What is required: Provide the number of lines in the material below that include the word "sequence", without any accompanying text.
"""
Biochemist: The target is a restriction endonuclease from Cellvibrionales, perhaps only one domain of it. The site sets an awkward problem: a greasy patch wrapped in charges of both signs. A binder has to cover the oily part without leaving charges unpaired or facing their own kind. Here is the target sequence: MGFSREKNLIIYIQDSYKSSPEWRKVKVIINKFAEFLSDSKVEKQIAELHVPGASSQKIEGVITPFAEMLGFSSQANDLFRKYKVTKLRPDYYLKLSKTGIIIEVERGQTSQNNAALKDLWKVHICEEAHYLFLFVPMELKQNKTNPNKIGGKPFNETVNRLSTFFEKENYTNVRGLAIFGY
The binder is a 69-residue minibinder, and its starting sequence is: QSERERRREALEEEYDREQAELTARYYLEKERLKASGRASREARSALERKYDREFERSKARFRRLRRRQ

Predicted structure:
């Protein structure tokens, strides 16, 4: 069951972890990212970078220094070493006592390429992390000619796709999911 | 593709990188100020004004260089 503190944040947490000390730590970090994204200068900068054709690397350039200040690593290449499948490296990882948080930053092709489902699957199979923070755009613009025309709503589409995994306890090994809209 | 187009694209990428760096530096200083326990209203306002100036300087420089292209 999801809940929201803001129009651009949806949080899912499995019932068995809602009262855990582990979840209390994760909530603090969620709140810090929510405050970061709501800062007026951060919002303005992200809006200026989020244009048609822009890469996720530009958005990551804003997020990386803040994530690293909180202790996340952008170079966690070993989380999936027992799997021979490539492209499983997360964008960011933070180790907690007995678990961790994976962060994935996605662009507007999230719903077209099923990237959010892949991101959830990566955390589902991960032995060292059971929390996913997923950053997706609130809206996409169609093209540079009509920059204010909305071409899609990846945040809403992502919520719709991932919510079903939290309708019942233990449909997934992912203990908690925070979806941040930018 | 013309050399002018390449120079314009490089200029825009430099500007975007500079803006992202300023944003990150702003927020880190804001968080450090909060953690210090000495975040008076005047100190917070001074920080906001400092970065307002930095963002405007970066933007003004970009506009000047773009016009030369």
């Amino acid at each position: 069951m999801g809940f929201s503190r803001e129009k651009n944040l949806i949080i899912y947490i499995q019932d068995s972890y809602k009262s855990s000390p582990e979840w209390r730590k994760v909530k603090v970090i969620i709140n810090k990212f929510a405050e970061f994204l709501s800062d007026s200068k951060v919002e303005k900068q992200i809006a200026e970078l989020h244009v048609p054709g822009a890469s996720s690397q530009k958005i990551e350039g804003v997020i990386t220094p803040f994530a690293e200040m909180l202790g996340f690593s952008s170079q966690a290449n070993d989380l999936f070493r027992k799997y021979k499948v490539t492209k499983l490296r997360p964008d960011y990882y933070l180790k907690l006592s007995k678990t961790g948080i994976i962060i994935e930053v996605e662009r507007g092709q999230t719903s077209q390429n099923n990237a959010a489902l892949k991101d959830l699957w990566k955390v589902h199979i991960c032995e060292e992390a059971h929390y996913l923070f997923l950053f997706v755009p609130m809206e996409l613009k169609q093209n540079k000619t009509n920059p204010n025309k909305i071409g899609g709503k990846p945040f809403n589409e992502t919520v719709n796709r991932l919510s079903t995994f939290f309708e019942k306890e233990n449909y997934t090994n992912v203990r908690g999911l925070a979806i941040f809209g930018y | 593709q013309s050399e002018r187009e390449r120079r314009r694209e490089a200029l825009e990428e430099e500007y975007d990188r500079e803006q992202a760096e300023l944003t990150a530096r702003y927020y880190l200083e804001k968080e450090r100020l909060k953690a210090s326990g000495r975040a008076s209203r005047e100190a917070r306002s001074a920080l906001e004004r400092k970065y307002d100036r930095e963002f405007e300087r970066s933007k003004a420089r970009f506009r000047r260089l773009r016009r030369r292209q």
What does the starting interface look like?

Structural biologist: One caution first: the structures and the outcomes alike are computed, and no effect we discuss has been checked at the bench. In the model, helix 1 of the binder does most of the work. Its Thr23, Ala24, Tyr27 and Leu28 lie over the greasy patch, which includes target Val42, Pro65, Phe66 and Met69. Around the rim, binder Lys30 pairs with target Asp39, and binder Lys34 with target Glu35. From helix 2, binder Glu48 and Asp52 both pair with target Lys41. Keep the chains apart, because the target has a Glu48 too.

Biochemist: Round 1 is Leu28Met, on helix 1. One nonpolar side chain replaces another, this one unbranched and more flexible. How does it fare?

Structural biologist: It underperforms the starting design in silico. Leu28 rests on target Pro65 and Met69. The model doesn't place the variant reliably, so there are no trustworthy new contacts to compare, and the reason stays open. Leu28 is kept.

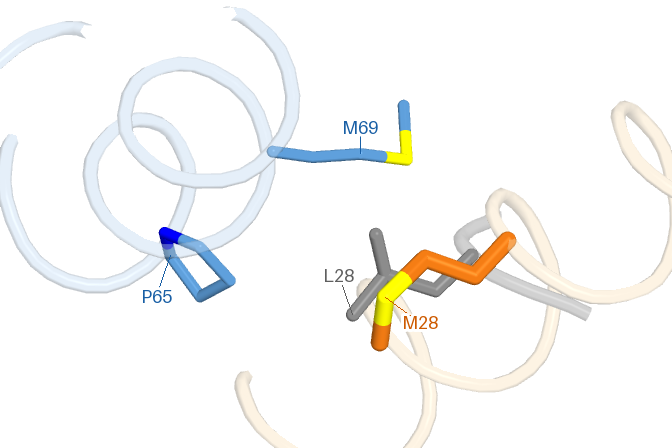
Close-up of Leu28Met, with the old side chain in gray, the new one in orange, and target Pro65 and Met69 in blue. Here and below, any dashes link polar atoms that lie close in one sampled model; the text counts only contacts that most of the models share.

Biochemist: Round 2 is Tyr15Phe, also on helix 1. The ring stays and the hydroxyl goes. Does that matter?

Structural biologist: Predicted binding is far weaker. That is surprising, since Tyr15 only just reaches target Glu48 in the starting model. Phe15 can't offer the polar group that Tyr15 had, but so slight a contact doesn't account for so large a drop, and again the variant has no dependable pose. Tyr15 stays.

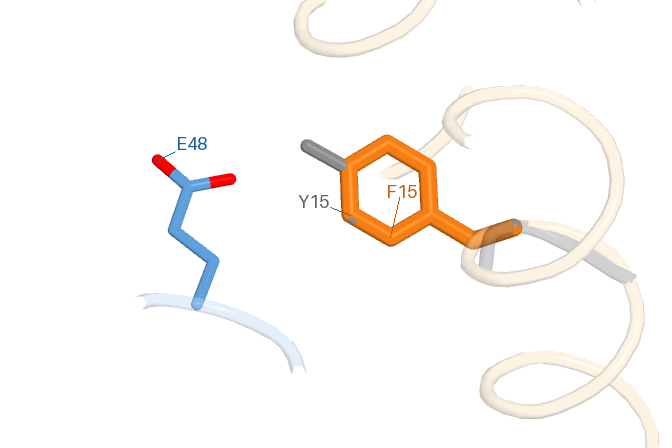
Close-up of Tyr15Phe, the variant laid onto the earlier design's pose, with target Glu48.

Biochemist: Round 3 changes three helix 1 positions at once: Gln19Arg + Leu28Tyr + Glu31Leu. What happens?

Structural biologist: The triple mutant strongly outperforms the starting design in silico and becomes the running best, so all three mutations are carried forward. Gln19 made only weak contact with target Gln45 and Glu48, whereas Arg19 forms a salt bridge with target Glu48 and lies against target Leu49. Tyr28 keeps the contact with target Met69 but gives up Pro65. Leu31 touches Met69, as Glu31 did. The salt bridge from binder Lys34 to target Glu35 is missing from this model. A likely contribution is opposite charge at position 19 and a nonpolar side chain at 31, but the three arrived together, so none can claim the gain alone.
"""
Task solution: 2